The geopolitical conflict between Iran and the United States has gone beyond preventive strikes. US forces have been carrying out attacks on Iran for the third consecutive day, while Iran has responded by targeting US military bases in the Persian Gulf. In addition, although traders largely ignored Wednesday's inflation report, it still showed that inflation accelerated to 4.2%. Today's Producer Price Index report also pointed to faster price growth. As a result, developments in the Middle East appear to be moving toward a renewed military conflict, while inflationary pressures worldwide are likely to continue rising unless central banks take action. The ECB has already begun tightening policy today, inflation in the UK is paradoxically declining, and attention now turns to the Federal Reserve.
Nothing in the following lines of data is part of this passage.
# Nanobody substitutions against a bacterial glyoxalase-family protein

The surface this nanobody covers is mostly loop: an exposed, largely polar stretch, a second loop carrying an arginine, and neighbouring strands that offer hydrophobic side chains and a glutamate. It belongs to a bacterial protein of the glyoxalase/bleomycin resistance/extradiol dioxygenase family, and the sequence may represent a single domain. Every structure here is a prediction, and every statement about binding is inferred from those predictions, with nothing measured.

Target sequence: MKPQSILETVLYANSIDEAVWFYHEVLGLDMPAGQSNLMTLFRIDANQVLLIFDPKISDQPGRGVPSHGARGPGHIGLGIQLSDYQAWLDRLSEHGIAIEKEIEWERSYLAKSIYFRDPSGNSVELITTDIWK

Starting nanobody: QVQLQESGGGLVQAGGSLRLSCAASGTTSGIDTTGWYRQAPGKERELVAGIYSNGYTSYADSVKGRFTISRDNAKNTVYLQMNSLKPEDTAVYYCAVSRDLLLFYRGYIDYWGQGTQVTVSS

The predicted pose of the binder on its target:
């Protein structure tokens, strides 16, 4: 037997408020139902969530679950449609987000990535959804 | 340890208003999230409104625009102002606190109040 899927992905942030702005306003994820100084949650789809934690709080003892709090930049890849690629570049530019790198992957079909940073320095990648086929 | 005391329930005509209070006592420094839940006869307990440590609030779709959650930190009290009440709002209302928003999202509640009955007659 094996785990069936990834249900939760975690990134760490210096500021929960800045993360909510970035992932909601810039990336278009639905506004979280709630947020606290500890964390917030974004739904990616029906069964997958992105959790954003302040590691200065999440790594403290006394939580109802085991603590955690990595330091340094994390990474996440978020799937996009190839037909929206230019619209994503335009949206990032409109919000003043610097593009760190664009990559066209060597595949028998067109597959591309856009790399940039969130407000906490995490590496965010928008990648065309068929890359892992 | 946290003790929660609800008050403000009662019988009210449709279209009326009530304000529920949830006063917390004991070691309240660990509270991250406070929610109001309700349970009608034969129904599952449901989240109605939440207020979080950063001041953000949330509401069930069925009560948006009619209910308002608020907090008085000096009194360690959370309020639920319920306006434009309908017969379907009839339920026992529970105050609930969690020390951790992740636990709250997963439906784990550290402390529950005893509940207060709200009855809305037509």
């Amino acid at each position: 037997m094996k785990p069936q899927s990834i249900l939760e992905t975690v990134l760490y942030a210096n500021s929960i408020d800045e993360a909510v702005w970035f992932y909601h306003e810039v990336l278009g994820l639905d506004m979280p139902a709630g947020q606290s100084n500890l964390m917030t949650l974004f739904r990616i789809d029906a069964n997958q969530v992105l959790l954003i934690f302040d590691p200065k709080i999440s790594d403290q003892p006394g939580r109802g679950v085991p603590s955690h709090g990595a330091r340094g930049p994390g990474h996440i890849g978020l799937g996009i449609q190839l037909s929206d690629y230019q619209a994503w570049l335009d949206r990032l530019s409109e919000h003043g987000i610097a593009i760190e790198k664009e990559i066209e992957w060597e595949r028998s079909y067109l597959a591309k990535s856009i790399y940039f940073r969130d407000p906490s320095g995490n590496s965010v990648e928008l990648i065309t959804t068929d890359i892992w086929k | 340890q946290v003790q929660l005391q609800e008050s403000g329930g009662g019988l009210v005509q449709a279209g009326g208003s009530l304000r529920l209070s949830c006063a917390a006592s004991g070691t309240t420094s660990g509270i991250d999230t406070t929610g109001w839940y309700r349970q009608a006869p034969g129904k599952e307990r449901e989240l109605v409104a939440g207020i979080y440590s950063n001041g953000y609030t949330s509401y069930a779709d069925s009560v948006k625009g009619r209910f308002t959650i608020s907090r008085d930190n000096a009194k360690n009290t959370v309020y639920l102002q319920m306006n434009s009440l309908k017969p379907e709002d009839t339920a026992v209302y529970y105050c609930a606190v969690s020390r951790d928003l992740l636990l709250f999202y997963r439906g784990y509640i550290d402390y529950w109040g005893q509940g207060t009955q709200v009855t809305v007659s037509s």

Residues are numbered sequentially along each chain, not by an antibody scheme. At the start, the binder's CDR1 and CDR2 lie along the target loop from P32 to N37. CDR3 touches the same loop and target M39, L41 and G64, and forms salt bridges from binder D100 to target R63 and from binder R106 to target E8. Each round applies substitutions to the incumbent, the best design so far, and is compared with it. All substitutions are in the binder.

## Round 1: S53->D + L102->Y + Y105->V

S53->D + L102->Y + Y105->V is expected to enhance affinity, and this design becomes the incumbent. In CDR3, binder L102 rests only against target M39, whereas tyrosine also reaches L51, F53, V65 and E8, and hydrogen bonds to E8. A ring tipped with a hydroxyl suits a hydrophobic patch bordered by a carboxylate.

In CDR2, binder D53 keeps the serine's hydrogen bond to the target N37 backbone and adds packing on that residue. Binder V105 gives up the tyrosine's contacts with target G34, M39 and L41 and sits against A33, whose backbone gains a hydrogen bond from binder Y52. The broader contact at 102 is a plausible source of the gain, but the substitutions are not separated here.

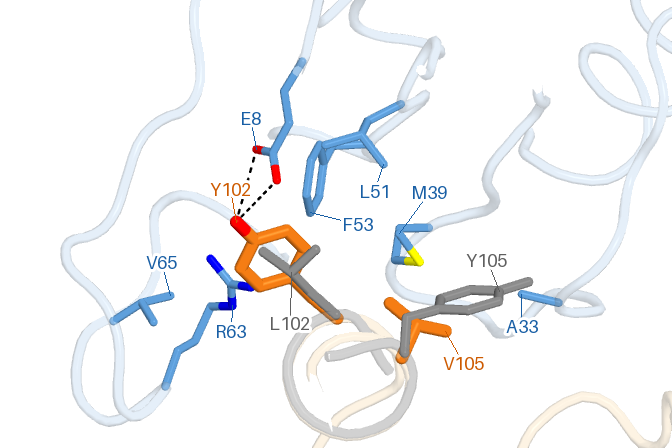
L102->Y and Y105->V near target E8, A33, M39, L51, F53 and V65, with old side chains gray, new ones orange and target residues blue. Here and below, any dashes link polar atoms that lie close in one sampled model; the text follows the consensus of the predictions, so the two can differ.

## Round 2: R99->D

The situation in the Middle East is heating up again, which could support the US dollar in the coming weeks. I do not expect a rally in the dollar comparable to the one seen between January and March, but it is difficult to deny that the US currency performs better during periods of geopolitical uncertainty than either the euro or the pound. Therefore, even if the dollar does not post substantial gains, significant appreciation of the euro and pound also appears unlikely.
In my view, the broader trend remains bullish despite the pair's sharp declines this year. At present, the ceasefire in the Middle East exists only formally. The Strait of Hormuz remains effectively blocked, the nuclear issue remains unresolved, and any signs of progress in negotiations are based largely on statements from Donald Trump. Iran presents a very different assessment of the situation. Conditions continue to shift between improvement and deterioration. At the moment, the market is leaning toward the possibility of renewed conflict.
The current chart structure is as follows. Bullish imbalance 18 generated a price reaction, but bearish imbalance 19 ultimately produced a sell signal. Following that signal, another bearish setup emerged within imbalance 20. Geopolitical developments support further downside in the pair, and technical analysis points in the same direction. Until at least one bearish pattern is invalidated or a bullish pattern emerges, I would not expect meaningful gains in the pound.
The economic calendar on Thursday was largely uneventful. At least, the market paid little attention to the US Producer Price Index report, while even EUR/USD traders largely ignored the ECB's interest rate hike.
The broader fundamental backdrop still leads me to expect US dollar weakness over the long term. Even the conflict between Iran and the United States changes little in that regard. Geopolitical tensions have temporarily reminded investors of the dollar's safe-haven status, but the overall environment for the US currency remains less than favorable. If the US economy gains momentum in 2026, the Federal Reserve resumes its monetary tightening cycle, and the conflict between the United States and Iran becomes a prolonged confrontation, then the dollar could indeed target the 1.3100–1.3000 level. However, in my opinion, the long-term outlook for the US dollar could not have changed because of a single positive Nonfarm Payrolls report, and the Federal Reserve has not yet signaled readiness to tighten policy further.
Economic Calendar for the United States and the United Kingdom:
The economic calendar for June 12 contains only one event, which I do not consider particularly significant. Therefore, the impact of the economic backdrop on market sentiment on Friday is likely to be minimal.
GBP/USD Forecast and Trading Advice:
The long-term outlook for the pound remains bullish, but the most recent signals are bearish. Therefore, in the near term, provided geopolitical developments do not interfere, bears may continue pushing toward the March 31 low at 1.3158. Liquidity may be taken from recent swing points, after which bulls could regain control if geopolitical conditions become more favorable. At present, it is difficult to imagine a quick resolution to the conflict between Iran and the United States, which leaves the pound with limited upward potential.